Для новгородских и псковских летописей характерно сознание постоянной немецкой угрозы на западных рубежах. Летописцы радуются русским успехам, говорят о набегах и походах «поганых» немцев, нередко отмечая, что завоеватели убежали «с многим стыдом и срамом». Вместе с тем летописи не теряют и характера объективности. Летописи не скрывают русских поражений и нередко объясняют их причины. Например, псковский летописец, говоря о немецком набеге в 1368 г., замечает: «Но вся силы быша по грехам нашим, тогда бо не бысть в граде князя Александра, ни посадников, но по селом в розъезде». Летописи не стыдятся говорить даже о таких тяжелых и обидных событиях, как ссоры Пскова с Новгородом, не скрывают и русских поражений. Псковский летописец отмечает, что в 1407 г. за Каином на Логовицком поле пало 700 псковичей, в то же время немцы разбили псковичей на Псковском озере, «и псковичи пометавше 7 насадов и прочии посуди, и побегоша, и прибегоша ко Пскову пешь».
Этот характер наших летописей — их правдивость — особенно бросается в глаза при сопоставлении их с ливонскими хрониками. Как известно, древнейшим историком Ливонии является Генрих Латвийский. Тщетно стали бы мы искать у него какого-либо подобия объективности. «В сущности вся Хроника — панегирик завоевателям — немцам»154.

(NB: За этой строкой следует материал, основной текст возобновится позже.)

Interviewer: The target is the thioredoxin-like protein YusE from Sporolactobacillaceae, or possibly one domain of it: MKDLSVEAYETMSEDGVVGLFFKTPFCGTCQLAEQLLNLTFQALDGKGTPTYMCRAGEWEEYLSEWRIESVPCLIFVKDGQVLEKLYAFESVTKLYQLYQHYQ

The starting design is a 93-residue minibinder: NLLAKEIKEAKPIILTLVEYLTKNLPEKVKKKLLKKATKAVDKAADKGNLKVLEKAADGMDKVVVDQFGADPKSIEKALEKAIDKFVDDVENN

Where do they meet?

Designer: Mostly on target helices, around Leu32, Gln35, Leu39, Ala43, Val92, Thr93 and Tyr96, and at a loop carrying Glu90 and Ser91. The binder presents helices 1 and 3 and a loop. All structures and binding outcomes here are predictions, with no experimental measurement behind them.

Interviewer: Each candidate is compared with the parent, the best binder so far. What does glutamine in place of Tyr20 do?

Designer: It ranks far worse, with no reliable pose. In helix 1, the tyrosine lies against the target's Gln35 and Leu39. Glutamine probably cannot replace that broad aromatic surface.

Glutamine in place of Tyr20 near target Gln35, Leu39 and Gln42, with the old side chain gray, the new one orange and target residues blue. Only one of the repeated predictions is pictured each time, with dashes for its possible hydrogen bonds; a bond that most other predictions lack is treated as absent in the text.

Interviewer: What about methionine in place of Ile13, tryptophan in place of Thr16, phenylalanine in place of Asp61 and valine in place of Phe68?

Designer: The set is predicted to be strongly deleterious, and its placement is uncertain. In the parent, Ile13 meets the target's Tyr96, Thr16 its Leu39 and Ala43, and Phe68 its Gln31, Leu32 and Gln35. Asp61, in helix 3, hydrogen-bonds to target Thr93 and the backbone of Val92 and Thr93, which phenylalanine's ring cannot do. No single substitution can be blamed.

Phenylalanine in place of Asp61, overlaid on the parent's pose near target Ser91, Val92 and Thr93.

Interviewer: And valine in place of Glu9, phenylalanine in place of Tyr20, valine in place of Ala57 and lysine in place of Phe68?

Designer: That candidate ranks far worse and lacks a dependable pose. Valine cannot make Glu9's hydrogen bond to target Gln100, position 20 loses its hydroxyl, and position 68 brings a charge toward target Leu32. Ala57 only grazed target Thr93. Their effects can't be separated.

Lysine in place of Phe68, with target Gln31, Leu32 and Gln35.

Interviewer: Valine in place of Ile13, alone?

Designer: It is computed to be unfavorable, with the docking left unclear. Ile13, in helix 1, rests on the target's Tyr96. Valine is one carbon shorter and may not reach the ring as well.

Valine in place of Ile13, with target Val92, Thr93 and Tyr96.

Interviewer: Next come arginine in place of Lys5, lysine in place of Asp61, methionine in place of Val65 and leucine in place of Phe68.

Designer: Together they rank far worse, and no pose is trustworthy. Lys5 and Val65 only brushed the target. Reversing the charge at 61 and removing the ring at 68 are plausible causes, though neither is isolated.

Значительно слабее как исторический источник Рифмованная немецкая хроника, неправильно приписанная Дитлебу фон Альнпеке и, по-видимому, написанная каким-то орденским слугою в конце XIII в. Рифмованная хроника отличается крайне ненадежной хронологией и основана на еще более ненадежных источниках. Тем не менее она послужила основным источником для более поздних хроник в рассказе о событиях XIII в. Позднейшие хроники, в том числе и знаменитая хроника Бальтазара Руссова, являются не столько историческими, сколько публицистическими сочинениями, прославляющими успехи немцев и скрывающими их поражения155.
Таким образом, русские летописи являются несравненно более точным историческим источником по сравнению с ливонскими хрониками.
Кроме летописей отражение борьбы русского народа с немцами находим и в ряде русских литературных произведений XIII—XV вв.
Историки литературы давно установили, что список «Слова о полку Игореве», сгоревший в 1812 г., носил на себе черты псковского говора. И это, конечно, не случайность. «Слово о полку Игореве» с его призывами к борьбе за Русскую землю прекрасно гармонировало с общим положением Псковской земли, непрерывно подвергавшейся набегам немцев, а по их понуждению или натравливанию — и эстов, леттов и литовцев.
Как раз к описываемой нами эпохе относится один мало изученный памятник, также дошедший в единственной рукописи и также псковского происхождения, носящий название «Слово о погибели Рускыя земли и смерти великого князя Ярослава». Как и во многих других случаях, историки мало интересовались этим памятником, предоставив его изучение историкам литературы156. Между тем «Слово о погибели» крайне характерно для традиции, продолжавшей идеи певца «Слова о полку Игореве». Характерно само начало «Слова о погибели Русской земли»: «О светло светлая и украсно украшена земля Руськая и многыми красотами удивлена еси». Говоря о былой славе Русской земли, автор «Слова» очерчивает следующие ее границы: от Угор (Венгров) до Ляхов и Чахов, от Чахов до Ятвягов, Литвы и Немцев, «от немцев до Корелы» и далее до Устюга, за дышучее море, оттуда до Болгар, Буртасов, Черемисов и Мордвы «то все покорено было богом крестияньскому языку... великому князю Всеволоду, отцю его Юрью, князю Кыевьскому, деду его Володимеру (Мономаху)». В те времена «немци радовахуся, далече будуче за синим морем».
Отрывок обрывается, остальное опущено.